在开始连载发表《佳人奇遇》中译的同时,梁启超也写了《译印政治小说序》(《政治小说佳人奇遇序》),一起在《清议报》的创刊号发表,时为1898年12月23日,距离他逃出北京仅两个多月,距离他发表《变法通议》“论幼学”则已近两年。这篇文章虽然只有短短八百字,却是梁氏两篇最重要、影响最深远的小说理论之一(另一篇是发表于差不多四年之后的《论小说与群治之关系》)。文章是很明显要面向世界的,一开头就说:“政治小说之体,自泰西人始也。”清楚表达了要向西方学习的意向。梁氏说:

……欧西各国变革之始,其魁儒硕学,仁人志士,往往以其身之所经历,及胸中所怀,政治之议论,一寄之于小说。于是彼中缀学之子,黉塾之暇,手之口之,下而兵丁、而市侩、而农氓、而工匠、而车夫马卒、而妇女、而童孺,靡不手之口之,往往每一书出,而全国之议论为之一变。彼美、英、德、法、奥、意、日本各国政界之日进,则政治小说为功最高焉。[9]

《译印政治小说序》也像《变法通议》“论幼学”那样唾弃传统,把传统小说定性为“诲盗诲淫”,不同的是他指着欧美和日本的政治小说说:我们要的就是这个!他的文字也许“充满了谬误和浮夸”,[10]他的看法却是很踏实的。1897年10月,天津《国闻报》发表长文《本馆附印说部缘起》,文末说:

且闻欧美东瀛,其开化之时,往往得小说之助。是以不惮辛勤,广为采辑,附纸分送。或译诸大瀛之外,或扶其孤本之微,……宗旨所存,则在乎使民开化。[11]

梁启超发挥了此文的观点,并且付诸实际行动,马上就向西方学习。

学习的途径是通过翻译。《译印政治小说序》结尾说:“今特采外国名儒所撰述,而有关切于今日时局者,次第译之,附于报末,爱国之士,或庶览焉。”翻译是晚清启蒙者自林则徐(1785-1850)、魏源(1794-1857)开始就很重视的向西方学习的手段。康有为、梁启超于此尤为重视,他们的一些重要事业,如办报、成立强学会上海分会、建设维新理论、开设译书局等,都涉及翻译。具体提出要翻译外国小说以作为向西方文学学习的手段,虽非以《译印政治小说序》为始,两年前《国闻报》发表的《本馆附印说部缘起》已开其端,但实际行动却由梁氏开始。

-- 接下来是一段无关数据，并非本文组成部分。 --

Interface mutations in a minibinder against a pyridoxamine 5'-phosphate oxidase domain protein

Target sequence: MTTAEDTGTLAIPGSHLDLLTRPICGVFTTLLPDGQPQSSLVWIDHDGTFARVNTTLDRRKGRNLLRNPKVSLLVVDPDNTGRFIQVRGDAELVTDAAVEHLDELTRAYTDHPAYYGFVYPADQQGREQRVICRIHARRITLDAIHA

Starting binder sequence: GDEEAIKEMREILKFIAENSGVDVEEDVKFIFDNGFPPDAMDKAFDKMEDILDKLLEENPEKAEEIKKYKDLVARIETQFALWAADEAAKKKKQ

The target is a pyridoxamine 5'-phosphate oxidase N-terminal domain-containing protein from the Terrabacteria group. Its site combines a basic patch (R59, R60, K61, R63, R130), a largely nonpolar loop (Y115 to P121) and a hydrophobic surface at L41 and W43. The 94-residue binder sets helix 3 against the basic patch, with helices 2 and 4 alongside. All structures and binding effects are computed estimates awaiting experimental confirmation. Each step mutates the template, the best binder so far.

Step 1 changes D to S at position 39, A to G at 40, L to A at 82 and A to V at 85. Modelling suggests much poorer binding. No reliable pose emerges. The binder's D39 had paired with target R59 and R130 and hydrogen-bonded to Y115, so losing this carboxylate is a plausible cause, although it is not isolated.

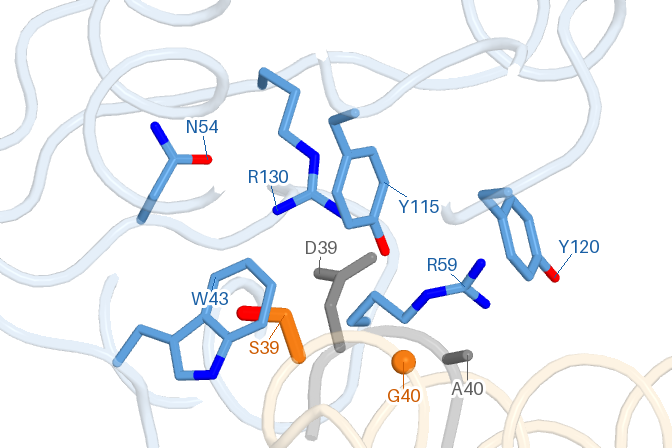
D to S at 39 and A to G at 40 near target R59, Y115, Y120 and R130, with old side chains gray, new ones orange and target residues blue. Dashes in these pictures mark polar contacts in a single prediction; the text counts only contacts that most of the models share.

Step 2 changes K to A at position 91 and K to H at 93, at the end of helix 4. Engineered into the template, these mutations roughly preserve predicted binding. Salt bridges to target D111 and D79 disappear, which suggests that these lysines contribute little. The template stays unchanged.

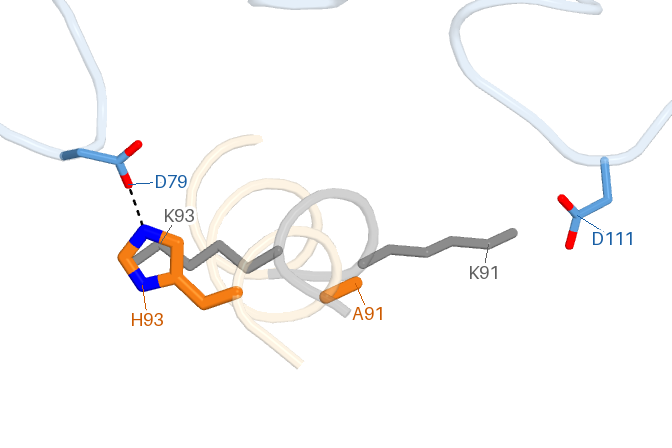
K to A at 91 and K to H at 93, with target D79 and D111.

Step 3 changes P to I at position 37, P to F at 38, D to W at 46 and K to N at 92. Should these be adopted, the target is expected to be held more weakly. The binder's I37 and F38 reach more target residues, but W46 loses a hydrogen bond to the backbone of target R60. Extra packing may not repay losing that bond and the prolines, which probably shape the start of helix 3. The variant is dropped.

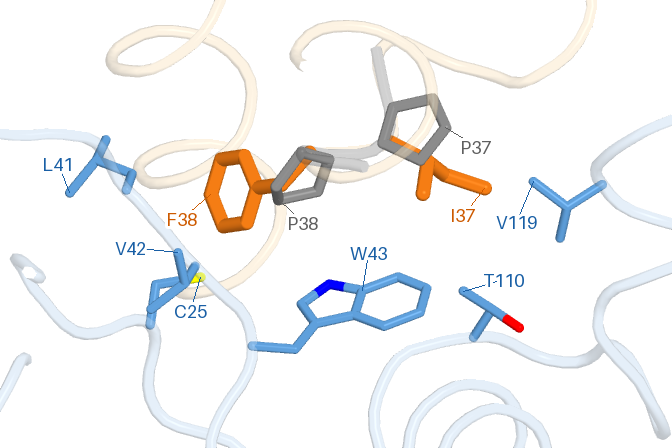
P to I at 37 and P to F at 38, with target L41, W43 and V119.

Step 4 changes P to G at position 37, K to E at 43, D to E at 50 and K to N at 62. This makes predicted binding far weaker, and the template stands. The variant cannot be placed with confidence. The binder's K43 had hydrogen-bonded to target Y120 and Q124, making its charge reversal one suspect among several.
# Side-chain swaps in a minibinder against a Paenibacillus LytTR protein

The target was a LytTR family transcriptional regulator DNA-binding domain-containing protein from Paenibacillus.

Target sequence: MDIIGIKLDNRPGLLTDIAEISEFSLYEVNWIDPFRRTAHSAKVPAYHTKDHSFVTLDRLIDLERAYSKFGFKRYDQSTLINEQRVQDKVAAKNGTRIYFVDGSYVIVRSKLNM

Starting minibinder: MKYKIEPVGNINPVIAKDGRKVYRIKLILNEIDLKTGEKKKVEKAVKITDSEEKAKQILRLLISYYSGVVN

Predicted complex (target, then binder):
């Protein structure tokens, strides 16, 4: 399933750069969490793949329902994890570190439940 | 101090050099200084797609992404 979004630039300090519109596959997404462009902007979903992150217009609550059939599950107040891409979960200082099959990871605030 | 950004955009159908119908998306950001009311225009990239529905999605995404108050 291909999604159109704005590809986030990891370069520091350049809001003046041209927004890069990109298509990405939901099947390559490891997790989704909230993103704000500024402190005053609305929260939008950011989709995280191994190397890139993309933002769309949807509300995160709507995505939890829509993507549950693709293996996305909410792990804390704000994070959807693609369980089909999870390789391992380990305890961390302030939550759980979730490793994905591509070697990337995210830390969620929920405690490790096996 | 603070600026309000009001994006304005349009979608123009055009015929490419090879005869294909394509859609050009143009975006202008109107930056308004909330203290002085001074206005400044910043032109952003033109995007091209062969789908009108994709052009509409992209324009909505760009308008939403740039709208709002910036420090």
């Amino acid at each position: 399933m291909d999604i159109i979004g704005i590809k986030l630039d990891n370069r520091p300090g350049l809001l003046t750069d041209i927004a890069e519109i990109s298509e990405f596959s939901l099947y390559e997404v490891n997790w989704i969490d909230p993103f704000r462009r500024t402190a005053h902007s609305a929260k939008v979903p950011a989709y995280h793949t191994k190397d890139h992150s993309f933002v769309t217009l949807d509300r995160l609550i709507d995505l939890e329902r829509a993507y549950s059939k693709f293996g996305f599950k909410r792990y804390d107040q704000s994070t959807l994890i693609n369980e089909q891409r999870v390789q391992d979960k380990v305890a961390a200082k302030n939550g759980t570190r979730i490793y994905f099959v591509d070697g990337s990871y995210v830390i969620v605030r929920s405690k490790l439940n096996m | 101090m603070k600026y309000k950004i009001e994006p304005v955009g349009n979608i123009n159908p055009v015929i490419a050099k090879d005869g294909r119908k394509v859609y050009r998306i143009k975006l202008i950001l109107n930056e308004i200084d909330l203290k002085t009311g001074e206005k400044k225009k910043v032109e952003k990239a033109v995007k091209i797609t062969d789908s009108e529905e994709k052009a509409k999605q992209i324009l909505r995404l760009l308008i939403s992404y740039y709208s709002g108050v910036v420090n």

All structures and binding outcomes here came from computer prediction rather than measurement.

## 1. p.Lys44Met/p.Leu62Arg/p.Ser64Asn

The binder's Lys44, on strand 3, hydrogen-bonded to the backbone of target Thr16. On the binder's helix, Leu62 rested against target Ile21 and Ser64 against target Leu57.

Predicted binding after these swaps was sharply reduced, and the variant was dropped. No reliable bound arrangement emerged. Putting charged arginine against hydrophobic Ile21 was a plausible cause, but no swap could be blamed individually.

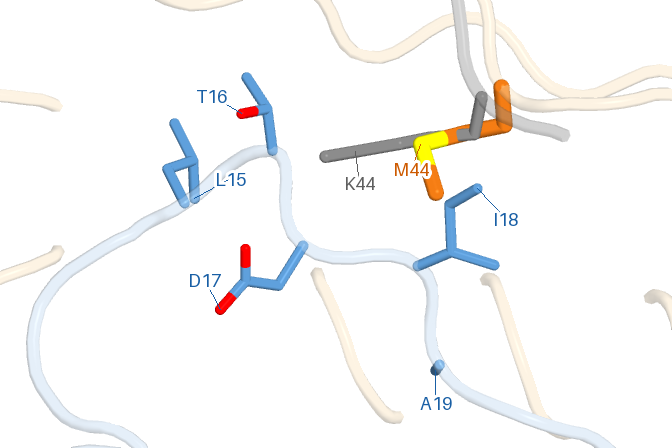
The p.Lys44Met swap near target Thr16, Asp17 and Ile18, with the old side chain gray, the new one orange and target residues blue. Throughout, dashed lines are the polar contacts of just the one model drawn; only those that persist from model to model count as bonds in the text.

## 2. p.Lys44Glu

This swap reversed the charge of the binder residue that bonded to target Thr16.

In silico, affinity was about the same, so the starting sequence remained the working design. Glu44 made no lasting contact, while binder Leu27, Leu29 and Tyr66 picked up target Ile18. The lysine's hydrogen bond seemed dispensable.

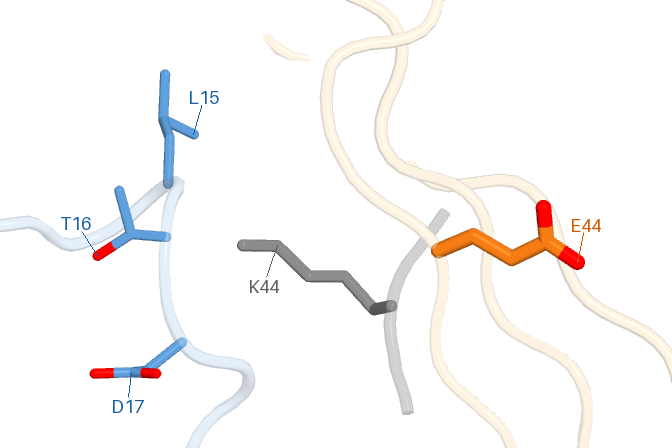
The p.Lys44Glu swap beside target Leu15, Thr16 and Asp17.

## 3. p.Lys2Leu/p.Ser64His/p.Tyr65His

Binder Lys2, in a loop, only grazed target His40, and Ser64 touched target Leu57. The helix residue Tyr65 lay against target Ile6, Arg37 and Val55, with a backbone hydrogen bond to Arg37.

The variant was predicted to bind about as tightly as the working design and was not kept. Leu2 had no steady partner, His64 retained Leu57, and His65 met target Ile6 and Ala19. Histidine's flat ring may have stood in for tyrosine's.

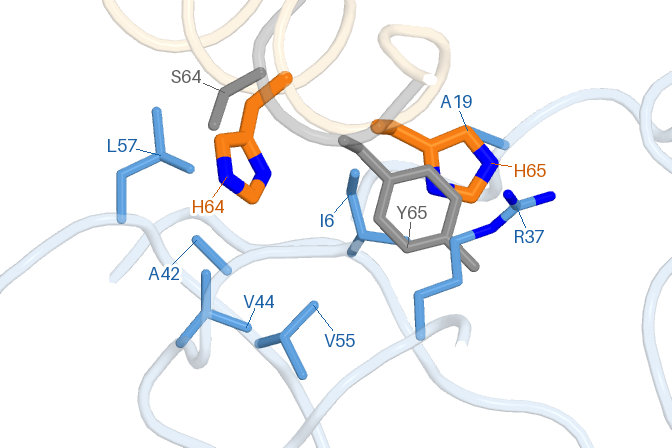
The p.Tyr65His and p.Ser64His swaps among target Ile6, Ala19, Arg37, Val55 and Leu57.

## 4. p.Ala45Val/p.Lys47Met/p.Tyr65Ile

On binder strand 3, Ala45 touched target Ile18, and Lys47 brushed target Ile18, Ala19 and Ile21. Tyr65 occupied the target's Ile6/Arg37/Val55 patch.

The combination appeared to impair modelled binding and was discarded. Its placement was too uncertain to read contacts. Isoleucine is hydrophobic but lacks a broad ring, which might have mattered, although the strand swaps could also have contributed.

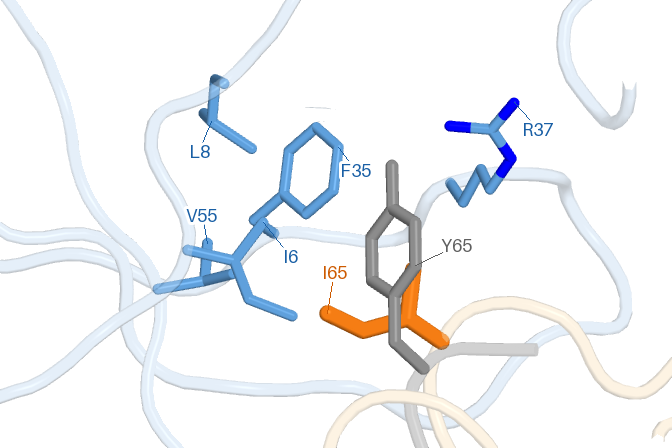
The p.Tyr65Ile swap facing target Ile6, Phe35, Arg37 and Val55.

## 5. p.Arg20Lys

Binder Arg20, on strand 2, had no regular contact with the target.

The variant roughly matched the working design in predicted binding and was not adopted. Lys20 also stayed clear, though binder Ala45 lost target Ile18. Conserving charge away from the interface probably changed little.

梁启超的翻译示例,以他自己的标准而言,是有严重缺陷的。他主张小说要用“俚语”(白话),也知道“文学之进化有一大关键,即由古语之文学变为俗语之文学”,[12]可是《佳人奇遇》却是用文言翻译的。他未尝不想用白话翻译,在当时却是力不从心,毕竟他是“制艺”出身的人。[13]不过他并没有躲懒,放弃尝试。1899年,他尝试用广州方言为横滨大同学校生徒创作“通俗精神教育新剧本”《班定远平西域》。[14]1902年初,他写了文白夹杂的《劫灰梦传奇》,又在《新民丛报》第2号起连载用白话翻译的《十五小豪杰》。此书原为法国作家焦士威尔奴(儒勒·凡尔纳,Jules Verne,1828-1905)所作,日本人森田思轩据英文译本重译为《十五少年飘流记》,梁启超和罗普又据日文译本重译。梁启超在第四回后的译者按语说:

本书原拟依《水浒》、《红楼》等书体裁,纯用俗话。但翻译之时,甚为困难。参用文言,劳半功倍。计前数回文体,每点钟仅能译千字,此次则译二千五百字。译者贪省时日,只得文俗并用,明知体例不符,俟全书杀青时,再改定耳。但因此亦可见语言文字分离,为中国文学最不便之一端,而文界革命非易言也。[15]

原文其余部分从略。